LISTED ENTRIES —
■ ■ ■ ■

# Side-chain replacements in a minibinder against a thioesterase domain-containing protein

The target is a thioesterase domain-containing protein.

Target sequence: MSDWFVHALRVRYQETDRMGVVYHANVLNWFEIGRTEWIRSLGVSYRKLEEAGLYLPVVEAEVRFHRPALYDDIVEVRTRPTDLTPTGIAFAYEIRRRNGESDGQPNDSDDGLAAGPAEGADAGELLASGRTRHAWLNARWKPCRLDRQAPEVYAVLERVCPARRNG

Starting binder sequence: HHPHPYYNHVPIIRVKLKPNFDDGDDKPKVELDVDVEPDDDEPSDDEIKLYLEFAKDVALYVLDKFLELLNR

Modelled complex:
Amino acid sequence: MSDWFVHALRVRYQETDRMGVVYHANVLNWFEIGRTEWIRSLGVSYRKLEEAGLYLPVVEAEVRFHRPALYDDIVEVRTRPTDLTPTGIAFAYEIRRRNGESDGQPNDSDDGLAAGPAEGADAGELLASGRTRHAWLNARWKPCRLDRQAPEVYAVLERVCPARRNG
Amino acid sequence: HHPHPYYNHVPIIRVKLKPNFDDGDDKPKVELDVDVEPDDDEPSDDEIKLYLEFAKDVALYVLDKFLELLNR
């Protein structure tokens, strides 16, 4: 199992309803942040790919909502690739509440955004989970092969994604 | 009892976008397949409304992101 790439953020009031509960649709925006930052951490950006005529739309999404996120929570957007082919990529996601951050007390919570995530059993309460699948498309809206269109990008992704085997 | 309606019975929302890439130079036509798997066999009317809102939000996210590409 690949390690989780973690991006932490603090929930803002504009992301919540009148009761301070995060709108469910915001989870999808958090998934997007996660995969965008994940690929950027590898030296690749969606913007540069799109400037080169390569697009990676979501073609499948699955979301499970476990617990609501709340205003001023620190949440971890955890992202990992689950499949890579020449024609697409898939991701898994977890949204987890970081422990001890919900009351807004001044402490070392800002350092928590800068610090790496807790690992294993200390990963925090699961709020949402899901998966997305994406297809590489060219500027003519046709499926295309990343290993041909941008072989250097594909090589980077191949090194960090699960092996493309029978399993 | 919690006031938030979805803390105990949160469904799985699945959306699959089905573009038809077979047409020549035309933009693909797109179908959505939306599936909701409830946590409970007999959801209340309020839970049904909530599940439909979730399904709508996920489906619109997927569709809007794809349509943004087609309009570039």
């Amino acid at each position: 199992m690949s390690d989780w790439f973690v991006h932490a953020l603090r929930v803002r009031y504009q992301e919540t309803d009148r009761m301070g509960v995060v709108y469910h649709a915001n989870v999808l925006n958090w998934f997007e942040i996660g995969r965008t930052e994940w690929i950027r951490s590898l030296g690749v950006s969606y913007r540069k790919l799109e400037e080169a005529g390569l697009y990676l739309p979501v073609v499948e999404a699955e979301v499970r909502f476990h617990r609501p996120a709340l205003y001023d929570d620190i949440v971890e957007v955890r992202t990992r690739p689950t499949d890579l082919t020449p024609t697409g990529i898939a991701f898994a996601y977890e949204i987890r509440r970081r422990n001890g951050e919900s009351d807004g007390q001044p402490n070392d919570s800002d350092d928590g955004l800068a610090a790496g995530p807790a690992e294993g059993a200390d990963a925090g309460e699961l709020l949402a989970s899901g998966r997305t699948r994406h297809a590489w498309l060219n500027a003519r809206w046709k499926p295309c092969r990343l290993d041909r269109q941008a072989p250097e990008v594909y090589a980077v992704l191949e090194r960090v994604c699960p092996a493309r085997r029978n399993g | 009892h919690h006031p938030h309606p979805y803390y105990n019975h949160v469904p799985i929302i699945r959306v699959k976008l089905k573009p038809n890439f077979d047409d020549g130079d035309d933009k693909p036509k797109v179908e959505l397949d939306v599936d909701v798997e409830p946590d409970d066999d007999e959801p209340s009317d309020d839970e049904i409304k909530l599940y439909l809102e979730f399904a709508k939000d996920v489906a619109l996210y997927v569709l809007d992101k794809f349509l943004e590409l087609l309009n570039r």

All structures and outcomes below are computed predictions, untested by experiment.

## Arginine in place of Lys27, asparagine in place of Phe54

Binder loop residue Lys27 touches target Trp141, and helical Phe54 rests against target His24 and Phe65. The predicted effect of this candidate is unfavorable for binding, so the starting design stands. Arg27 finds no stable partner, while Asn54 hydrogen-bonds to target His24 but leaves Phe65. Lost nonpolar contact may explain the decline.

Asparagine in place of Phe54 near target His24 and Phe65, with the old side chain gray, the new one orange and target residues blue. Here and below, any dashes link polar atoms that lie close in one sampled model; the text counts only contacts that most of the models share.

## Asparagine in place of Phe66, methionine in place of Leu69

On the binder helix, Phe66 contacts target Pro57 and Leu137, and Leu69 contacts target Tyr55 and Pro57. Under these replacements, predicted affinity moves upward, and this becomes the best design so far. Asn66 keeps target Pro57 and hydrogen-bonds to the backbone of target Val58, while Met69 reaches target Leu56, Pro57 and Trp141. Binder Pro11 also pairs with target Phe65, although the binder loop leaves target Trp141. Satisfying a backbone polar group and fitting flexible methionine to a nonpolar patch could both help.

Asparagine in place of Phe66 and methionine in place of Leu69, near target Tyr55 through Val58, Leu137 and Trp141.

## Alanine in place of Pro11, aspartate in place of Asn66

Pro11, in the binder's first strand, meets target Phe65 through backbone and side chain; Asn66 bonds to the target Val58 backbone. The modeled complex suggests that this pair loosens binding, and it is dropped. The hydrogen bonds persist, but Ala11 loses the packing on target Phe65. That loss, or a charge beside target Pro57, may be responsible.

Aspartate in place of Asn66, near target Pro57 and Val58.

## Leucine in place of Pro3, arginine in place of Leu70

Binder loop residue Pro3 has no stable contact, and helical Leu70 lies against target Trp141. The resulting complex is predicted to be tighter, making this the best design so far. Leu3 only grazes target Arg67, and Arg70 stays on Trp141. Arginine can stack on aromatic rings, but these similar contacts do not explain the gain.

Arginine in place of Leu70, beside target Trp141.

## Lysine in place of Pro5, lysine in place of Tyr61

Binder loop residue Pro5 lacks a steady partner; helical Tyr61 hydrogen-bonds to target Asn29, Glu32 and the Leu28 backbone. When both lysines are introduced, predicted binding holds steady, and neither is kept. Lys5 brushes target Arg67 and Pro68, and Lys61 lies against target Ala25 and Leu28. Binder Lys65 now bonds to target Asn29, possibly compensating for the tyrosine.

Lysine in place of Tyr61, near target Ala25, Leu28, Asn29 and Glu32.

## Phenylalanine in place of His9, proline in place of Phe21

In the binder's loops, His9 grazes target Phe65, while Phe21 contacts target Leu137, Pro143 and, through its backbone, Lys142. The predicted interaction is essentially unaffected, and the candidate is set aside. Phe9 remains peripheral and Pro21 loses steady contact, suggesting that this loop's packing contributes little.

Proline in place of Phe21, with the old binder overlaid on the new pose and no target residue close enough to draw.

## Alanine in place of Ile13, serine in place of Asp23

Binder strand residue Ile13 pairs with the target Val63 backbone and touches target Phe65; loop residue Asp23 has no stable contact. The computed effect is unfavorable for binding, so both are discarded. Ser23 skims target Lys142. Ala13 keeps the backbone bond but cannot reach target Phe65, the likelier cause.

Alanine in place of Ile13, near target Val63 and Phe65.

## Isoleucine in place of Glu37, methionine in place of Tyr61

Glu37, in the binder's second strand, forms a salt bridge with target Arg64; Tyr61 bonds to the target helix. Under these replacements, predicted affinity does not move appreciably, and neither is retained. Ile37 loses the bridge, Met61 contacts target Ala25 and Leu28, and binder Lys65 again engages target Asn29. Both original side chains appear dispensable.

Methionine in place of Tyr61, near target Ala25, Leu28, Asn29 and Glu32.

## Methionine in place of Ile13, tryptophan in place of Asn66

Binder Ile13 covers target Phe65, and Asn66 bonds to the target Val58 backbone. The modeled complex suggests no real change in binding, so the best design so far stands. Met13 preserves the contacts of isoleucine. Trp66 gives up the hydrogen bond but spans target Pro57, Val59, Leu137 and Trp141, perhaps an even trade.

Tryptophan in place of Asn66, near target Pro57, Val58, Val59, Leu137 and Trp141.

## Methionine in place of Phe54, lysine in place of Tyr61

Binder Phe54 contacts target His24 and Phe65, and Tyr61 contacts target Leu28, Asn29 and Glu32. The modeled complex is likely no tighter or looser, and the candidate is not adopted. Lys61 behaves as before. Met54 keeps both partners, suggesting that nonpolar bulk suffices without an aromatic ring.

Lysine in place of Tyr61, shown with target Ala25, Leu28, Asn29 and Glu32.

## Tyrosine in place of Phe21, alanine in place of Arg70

■ ■ ■ ■

WHAT THIS TASK INVOLVES —
Note each line above that holds "stable", then copy all of them.

ANSWER —
Binder loop residue Lys27 touches target Trp141, and helical Phe54 rests against target His24 and Phe65. The predicted effect of this candidate is unfavorable for binding, so the starting design stands. Arg27 finds no stable partner, while Asn54 hydrogen-bonds to target His24 but leaves Phe65. Lost nonpolar contact may explain the decline.
Binder loop residue Pro3 has no stable contact, and helical Leu70 lies against target Trp141. The resulting complex is predicted to be tighter, making this the best design so far. Leu3 only grazes target Arg67, and Arg70 stays on Trp141. Arginine can stack on aromatic rings, but these similar contacts do not explain the gain.
Binder strand residue Ile13 pairs with the target Val63 backbone and touches target Phe65; loop residue Asp23 has no stable contact. The computed effect is unfavorable for binding, so both are discarded. Ser23 skims target Lys142. Ala13 keeps the backbone bond but cannot reach target Phe65, the likelier cause.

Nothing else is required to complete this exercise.